PROVIDED MATERIAL
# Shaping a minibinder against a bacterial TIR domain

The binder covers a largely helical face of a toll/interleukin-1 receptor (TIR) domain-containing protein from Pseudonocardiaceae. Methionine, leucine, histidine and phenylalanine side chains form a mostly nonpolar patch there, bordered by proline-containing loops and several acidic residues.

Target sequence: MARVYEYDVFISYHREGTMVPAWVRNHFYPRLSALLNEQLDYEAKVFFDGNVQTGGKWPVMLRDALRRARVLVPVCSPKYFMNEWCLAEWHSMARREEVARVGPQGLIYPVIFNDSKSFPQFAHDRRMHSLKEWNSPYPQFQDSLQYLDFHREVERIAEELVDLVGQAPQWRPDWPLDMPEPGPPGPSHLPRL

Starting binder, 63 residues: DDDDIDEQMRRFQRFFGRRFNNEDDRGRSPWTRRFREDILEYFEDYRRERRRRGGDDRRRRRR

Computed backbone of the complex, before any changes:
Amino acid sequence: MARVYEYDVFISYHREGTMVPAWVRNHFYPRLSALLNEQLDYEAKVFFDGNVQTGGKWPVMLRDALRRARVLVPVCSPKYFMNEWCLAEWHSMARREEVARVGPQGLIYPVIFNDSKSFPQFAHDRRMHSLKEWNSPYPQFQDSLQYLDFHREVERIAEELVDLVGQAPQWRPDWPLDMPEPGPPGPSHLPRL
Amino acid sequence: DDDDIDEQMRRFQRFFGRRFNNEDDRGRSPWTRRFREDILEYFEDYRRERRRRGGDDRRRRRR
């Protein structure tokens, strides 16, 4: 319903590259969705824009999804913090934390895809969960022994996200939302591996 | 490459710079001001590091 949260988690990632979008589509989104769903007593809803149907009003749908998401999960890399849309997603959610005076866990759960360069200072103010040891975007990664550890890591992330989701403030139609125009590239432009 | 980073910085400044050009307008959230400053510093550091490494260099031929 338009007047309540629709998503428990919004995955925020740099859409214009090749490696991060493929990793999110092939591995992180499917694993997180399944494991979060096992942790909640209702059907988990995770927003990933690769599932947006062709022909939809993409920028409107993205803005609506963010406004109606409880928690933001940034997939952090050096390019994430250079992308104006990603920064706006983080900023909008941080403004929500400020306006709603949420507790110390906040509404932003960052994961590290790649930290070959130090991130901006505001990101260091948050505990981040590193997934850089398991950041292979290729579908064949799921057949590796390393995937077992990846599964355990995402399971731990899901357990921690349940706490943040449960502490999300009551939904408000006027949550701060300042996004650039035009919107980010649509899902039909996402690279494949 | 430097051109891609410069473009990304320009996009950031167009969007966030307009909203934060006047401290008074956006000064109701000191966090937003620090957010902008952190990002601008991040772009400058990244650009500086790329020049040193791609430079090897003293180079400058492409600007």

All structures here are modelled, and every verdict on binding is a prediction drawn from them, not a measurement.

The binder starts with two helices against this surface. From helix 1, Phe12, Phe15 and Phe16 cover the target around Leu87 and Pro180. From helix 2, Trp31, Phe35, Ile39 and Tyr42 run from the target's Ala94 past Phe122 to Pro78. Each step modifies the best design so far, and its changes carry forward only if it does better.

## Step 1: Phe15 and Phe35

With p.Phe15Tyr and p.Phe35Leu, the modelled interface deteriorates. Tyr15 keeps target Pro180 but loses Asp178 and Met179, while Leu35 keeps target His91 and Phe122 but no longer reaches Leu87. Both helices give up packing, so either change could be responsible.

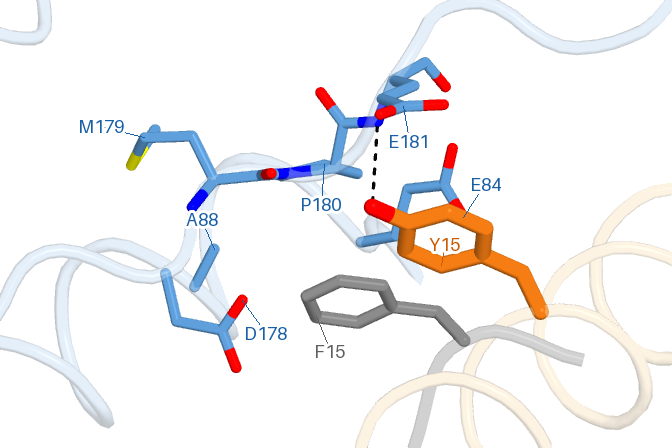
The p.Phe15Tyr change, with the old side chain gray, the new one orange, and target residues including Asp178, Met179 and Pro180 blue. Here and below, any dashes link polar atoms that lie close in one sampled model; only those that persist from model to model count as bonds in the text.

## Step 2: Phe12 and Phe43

--

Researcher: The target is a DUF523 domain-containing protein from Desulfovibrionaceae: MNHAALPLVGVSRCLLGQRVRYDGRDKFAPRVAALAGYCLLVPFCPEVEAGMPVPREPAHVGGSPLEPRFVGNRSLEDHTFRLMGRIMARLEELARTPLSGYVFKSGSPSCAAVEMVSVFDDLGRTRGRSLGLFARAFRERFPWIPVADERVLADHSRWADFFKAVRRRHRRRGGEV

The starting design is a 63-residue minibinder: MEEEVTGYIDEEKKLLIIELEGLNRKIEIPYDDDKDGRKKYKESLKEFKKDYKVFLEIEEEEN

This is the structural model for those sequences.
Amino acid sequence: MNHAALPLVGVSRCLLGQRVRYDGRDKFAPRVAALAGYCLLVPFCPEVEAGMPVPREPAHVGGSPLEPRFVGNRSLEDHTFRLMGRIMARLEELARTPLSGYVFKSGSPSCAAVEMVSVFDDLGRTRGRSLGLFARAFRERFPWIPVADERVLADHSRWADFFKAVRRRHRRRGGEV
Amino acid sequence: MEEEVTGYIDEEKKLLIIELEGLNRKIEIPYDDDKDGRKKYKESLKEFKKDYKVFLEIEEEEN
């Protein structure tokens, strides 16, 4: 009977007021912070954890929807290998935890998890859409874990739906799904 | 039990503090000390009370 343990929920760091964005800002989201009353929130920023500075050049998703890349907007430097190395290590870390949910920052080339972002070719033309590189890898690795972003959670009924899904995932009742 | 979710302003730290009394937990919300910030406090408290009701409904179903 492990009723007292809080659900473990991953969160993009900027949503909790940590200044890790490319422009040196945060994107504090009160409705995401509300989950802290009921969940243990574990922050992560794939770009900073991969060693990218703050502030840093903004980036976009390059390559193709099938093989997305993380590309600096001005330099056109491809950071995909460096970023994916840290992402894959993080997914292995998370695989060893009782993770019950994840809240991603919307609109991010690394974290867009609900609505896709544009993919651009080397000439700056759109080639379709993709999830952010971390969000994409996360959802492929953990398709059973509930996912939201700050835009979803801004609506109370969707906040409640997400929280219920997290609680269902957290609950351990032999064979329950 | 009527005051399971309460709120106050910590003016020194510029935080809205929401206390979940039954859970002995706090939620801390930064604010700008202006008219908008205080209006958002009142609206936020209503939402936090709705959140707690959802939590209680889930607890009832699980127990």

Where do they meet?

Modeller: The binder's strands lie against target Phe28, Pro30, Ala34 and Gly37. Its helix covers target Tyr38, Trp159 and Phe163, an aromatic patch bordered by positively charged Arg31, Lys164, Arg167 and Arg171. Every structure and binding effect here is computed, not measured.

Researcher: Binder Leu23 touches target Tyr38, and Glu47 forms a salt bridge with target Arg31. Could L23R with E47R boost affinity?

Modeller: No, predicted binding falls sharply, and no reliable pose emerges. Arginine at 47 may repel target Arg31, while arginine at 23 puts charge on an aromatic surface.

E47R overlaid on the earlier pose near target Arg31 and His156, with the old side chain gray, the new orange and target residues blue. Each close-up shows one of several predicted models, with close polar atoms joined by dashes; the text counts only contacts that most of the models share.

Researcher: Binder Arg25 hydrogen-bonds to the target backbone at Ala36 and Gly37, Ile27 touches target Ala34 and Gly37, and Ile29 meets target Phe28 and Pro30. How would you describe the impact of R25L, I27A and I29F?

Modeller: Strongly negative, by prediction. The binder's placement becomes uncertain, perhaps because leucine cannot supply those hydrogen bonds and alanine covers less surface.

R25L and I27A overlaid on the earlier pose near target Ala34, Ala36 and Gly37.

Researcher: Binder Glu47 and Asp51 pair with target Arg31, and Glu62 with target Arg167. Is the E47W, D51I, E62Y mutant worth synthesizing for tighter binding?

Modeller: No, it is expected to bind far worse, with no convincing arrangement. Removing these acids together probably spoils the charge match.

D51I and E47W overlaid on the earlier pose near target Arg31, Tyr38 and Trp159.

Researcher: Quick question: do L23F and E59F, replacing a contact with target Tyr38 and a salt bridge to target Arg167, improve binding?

WORK TO BE COMPLETED
The lines to copy are those in the records above containing the word "near".

ANSWER BELOW
E47R overlaid on the earlier pose near target Arg31 and His156, with the old side chain gray, the new orange and target residues blue. Each close-up shows one of several predicted models, with close polar atoms joined by dashes; the text counts only contacts that most of the models share.
R25L and I27A overlaid on the earlier pose near target Ala34, Ala36 and Gly37.
D51I and E47W overlaid on the earlier pose near target Arg31, Tyr38 and Trp159.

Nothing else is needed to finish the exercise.